Migrants walk through a frozen field after crossing the border from Macedonia, near the village of Miratovac, Serbia, January 18. (CNS/Reuters)

Migrants walk through a frozen field after crossing the border from Macedonia, near the village of Miratovac, Serbia, January 18. (CNS/Reuters)

By Junno Arocho Esteves
Catholic News Service

VATICAN CITY (CNS) — Welcoming thousands of migrants and refugees to the Vatican for their own Year of Mercy celebration, Pope Francis urged them to resist everything that would rob them of hope and joy.

“Each of you is the bearer of a history, culture and precious values and, unfortunately, also often of experiences of poverty, oppression and fear,” the pope said Jan. 17. But gathering in St. Peter’s Square for the Holy Year “is a sign of hope in God. Don’t allow yourselves to be robbed of hope and the joy of living, which spring from the experience of divine mercy, also thanks to the people who welcomed and helped you.”

The pope prayed that passing through the Holy Door and attending a special jubilee Mass “will fill your hearts with peace.” He also thanked the inmates of a maximum security prison in Milan who prepared the hosts consecrated at the Mass.

According to the Italian news agency, ANSA, an estimated 7,000 migrants from 30 countries were present. The group passed through the Holy Door of St. Peter’s Basilica, following a 9-foot tall, 3-foot wide wooden cross made out of the wreckage of boats carrying migrants from northern Africa to Lampedusa, Italy’s southernmost island.

The Mass was celebrated by Cardinal Antonio Maria Veglio, president of the Pontifical Council for Migrants and Travelers, who said in his homily that the cross was “an expressive symbol” of the tragic circumstances facing migrants who risk their lives seeking a better future.

The World Day of Migrants and Refugees, he said, was “a fitting occasion to remember that the church has always contemplated in migrants the image of Christ.
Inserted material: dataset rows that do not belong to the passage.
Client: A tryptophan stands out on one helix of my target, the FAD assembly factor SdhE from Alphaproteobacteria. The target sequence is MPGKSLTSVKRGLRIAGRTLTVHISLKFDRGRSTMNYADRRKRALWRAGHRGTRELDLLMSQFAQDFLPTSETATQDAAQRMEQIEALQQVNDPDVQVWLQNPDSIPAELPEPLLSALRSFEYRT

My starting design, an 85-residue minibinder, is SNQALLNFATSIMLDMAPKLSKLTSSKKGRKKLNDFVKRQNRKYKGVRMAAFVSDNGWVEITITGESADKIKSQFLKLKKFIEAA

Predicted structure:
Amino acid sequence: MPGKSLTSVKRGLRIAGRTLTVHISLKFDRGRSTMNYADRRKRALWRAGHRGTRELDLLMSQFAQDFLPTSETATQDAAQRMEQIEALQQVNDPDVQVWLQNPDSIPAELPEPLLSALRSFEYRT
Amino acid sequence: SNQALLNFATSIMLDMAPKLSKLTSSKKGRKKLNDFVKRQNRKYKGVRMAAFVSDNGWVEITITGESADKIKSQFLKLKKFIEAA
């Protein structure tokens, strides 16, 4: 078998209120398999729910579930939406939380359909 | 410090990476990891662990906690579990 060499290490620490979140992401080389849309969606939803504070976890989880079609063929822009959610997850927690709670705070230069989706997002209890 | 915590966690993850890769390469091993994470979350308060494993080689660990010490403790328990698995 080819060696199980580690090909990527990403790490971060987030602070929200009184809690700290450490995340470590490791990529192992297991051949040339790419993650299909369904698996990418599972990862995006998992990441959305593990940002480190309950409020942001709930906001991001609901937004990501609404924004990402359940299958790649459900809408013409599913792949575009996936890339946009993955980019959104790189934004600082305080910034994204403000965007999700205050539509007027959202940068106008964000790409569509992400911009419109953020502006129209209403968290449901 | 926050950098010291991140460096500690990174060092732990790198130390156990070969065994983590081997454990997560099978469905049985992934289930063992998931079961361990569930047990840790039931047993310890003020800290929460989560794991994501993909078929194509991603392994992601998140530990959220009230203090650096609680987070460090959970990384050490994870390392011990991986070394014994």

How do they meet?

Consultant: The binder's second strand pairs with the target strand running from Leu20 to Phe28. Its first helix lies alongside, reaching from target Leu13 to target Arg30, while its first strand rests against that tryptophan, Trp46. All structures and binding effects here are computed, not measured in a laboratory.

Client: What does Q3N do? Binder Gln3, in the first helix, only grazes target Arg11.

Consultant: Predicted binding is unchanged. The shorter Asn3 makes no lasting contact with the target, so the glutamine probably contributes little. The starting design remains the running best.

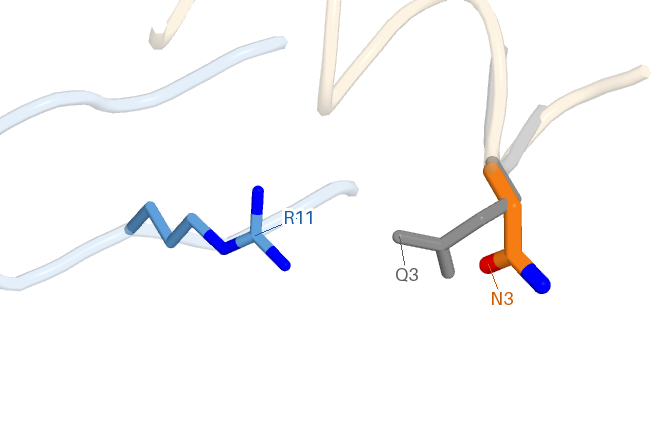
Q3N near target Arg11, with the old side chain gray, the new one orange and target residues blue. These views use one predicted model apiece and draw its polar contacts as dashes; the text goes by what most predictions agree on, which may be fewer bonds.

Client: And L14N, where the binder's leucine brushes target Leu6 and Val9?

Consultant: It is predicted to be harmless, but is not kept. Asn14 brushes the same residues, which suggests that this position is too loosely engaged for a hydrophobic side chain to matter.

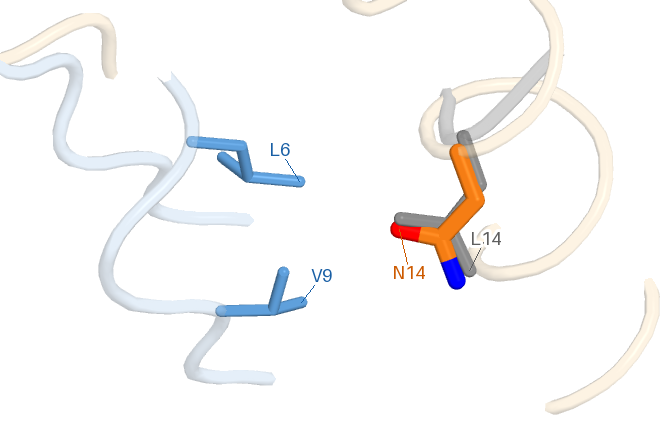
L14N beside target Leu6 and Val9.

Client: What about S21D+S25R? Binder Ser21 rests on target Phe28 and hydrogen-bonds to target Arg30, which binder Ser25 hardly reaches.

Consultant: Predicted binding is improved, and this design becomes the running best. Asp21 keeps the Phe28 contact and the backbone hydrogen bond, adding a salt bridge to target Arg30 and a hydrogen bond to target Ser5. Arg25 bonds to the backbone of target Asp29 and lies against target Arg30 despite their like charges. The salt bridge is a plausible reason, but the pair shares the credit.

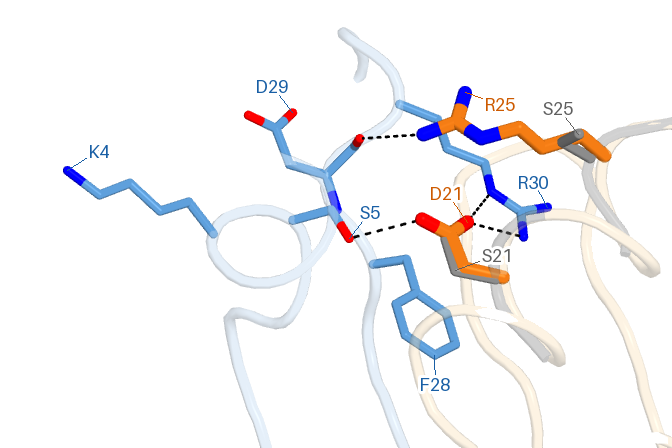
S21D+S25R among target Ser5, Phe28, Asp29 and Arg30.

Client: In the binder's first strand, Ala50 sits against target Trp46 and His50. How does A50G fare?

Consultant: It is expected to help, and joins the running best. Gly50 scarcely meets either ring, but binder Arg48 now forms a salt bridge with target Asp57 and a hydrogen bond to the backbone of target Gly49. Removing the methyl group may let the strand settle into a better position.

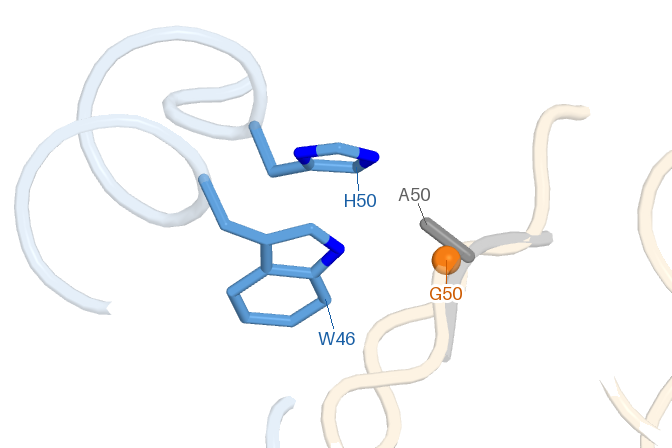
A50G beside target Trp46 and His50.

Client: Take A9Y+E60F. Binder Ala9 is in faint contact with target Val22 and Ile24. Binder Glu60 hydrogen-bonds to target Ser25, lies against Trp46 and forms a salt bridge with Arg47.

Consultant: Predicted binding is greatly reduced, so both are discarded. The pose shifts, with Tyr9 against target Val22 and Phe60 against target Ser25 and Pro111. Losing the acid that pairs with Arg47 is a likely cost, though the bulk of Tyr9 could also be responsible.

Moreover, in the Year of Mercy, we are challenged to rediscover the works of mercy where, among the corporal works, there is the call to welcome the stranger.”

The presence of migrants is a visible sign of the universality of the church and the integration of newcomers is not about “assimilation” but an opportunity to recognize “the cultural patrimony of migrants” for the good of the universal church.

“Everyone has something new and beautiful to contribute, but the source and steward is the Spirit,” he said. “No one should feel superior to the other, but all must realize the need to collaborate and contribute to the good of the sole family of God.”

Recalling Pope Francis’ message for the World Day of Migrants and Refugees, Cardinal Veglio compared the plight of migrants to the Holy Family exiled in Egypt, which serves as a reminder that the “welcoming of the stranger means welcoming God himself.”